精神や観念に対する畏敬と考へる力を持ち合はせてゐるからこそ、語り得ぬものに辿り着くことや夢と狂気の狭間にあつて神秘と猟奇の本質を描き出せることができる。『眼を開く』の語りは、彼のさうした一面を見せてくれる。
Posted by ブクログ
収録作品
・人間腸詰(昭和11年)
・焦点を合わせる(昭和7年)
・空を飛ぶパラソル(昭和4年)
・眼を開く(昭和10年)
・童貞(昭和5年)-旧角川版/初出稿
・一足お先に(昭和6年)
・狂人は笑う(昭和7年)
・キチガイ地獄(昭和7年)
・冗談に殺す(昭和8年)-「自白心理」加筆改定
・押絵の奇跡(昭和4年)
Posted by ブクログ
人生初夢野。
最初はちょっと読みにくく感じていたけど読み終わる頃には慣れて気にならなくなった。
タイトルがタイトルだったから割と覚悟してたけど読んでみるとそんなにグロくはなくてよかった。後半に行くにつれて段々面白くなってきて他のも読みたいと思う。
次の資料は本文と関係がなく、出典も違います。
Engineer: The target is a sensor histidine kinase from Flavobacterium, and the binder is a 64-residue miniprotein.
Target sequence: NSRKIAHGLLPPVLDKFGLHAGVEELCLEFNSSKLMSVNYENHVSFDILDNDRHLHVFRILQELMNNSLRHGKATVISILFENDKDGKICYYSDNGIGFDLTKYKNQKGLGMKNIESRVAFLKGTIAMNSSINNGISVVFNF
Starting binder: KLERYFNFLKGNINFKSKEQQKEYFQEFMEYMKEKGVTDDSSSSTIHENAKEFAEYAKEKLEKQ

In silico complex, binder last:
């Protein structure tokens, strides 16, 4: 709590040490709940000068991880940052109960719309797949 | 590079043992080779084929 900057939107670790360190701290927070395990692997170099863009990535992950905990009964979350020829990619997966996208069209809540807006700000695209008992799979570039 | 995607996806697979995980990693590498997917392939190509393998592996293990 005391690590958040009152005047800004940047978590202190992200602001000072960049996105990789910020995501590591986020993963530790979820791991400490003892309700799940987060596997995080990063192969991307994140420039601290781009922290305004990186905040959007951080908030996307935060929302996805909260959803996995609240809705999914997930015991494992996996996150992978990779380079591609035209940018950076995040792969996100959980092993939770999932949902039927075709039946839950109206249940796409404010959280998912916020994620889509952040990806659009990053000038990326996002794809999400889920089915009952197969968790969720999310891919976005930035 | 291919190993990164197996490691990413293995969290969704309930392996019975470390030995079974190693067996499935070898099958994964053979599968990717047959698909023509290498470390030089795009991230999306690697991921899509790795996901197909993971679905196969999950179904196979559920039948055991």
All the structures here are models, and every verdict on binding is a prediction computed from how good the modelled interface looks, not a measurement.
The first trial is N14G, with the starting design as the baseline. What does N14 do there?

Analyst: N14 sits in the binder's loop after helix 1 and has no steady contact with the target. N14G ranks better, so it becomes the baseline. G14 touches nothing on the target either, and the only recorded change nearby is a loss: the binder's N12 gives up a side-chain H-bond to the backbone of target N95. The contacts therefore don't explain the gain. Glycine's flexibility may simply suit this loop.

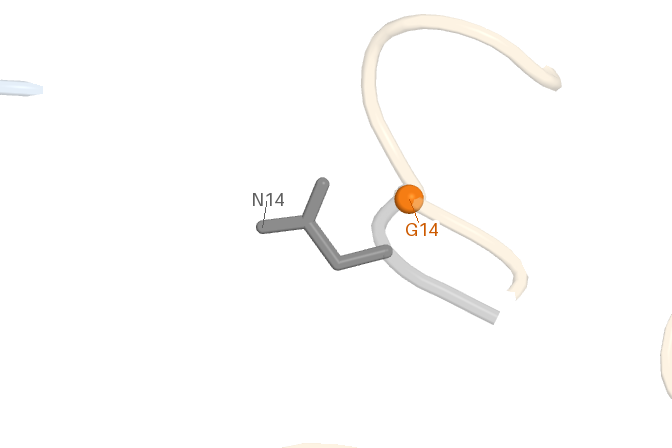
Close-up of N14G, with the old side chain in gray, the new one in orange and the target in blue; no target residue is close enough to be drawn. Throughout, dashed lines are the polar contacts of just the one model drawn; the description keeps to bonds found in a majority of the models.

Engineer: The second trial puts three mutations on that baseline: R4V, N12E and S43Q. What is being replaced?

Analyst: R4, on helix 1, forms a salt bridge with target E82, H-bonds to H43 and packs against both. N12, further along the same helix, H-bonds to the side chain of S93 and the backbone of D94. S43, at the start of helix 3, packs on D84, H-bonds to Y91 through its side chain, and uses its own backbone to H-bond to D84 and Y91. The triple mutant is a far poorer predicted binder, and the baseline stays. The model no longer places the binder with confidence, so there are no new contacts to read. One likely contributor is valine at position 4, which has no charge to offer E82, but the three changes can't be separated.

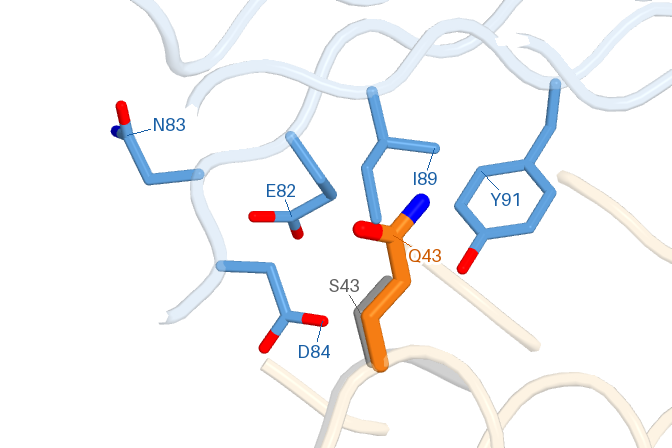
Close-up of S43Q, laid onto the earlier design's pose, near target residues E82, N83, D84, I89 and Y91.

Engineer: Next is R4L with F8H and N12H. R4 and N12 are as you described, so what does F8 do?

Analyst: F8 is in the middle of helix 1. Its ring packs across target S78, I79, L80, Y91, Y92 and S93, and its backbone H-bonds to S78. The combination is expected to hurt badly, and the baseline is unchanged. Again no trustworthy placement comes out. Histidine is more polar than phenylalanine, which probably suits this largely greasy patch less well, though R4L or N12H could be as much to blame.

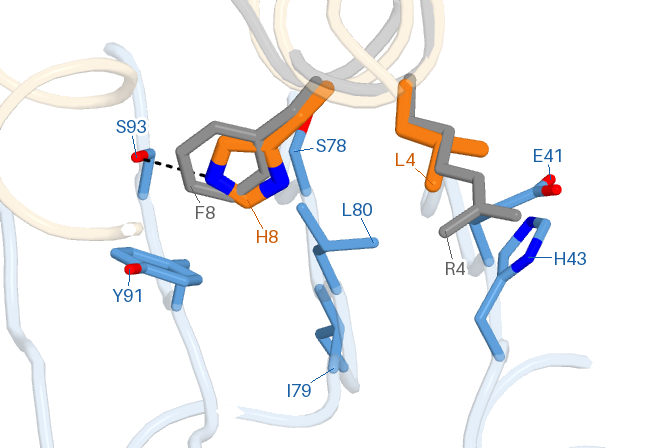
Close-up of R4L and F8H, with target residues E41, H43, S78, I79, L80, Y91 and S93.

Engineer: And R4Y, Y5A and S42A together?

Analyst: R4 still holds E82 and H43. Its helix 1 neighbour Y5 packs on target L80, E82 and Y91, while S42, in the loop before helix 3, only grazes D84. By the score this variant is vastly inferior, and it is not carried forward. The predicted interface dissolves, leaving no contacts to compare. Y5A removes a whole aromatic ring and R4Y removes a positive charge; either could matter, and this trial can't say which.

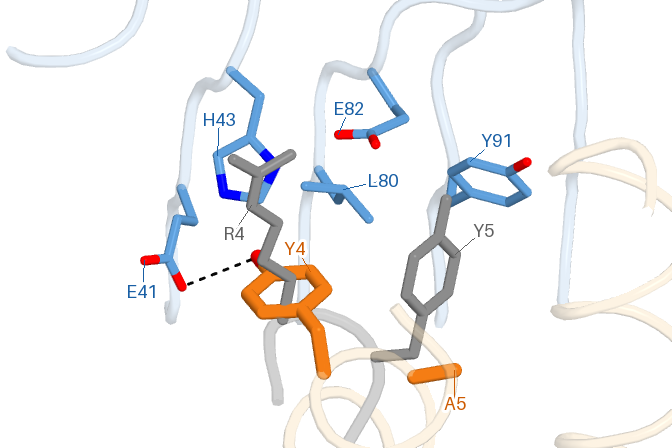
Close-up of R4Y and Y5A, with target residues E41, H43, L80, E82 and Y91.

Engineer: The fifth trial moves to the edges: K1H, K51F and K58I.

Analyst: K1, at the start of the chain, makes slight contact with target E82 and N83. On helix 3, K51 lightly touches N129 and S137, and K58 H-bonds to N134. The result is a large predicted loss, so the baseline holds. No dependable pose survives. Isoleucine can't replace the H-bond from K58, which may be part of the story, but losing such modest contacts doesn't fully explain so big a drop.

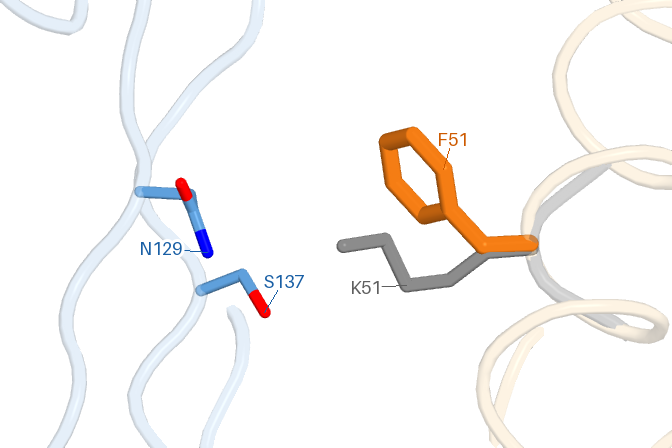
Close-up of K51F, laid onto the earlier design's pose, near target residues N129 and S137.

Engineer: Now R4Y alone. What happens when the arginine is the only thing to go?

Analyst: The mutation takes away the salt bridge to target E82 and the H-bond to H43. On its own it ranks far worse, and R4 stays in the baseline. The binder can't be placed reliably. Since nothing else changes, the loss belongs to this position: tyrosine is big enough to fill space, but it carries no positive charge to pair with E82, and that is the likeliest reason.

ただ、この本を読み始めてから夢見が悪いというか変な夢をよく見るようにはなった(笑)
Posted by ブクログ
比較的、手に入りやすい、角川ホラー文庫をお薦め。
夢野作品は、独特なカタカナつかい、白昼夢的、後味の悪さが良い。火星の女など、これ以外の作品も後味の悪さ炸裂。
グロイタイトルな上、かなりあれなので、読み手を選ぶ。
江戸川乱歩の「鎌倉ハム大安売り」と併せて読むと、肉がしばらく食べられなくなるコンボ炸裂。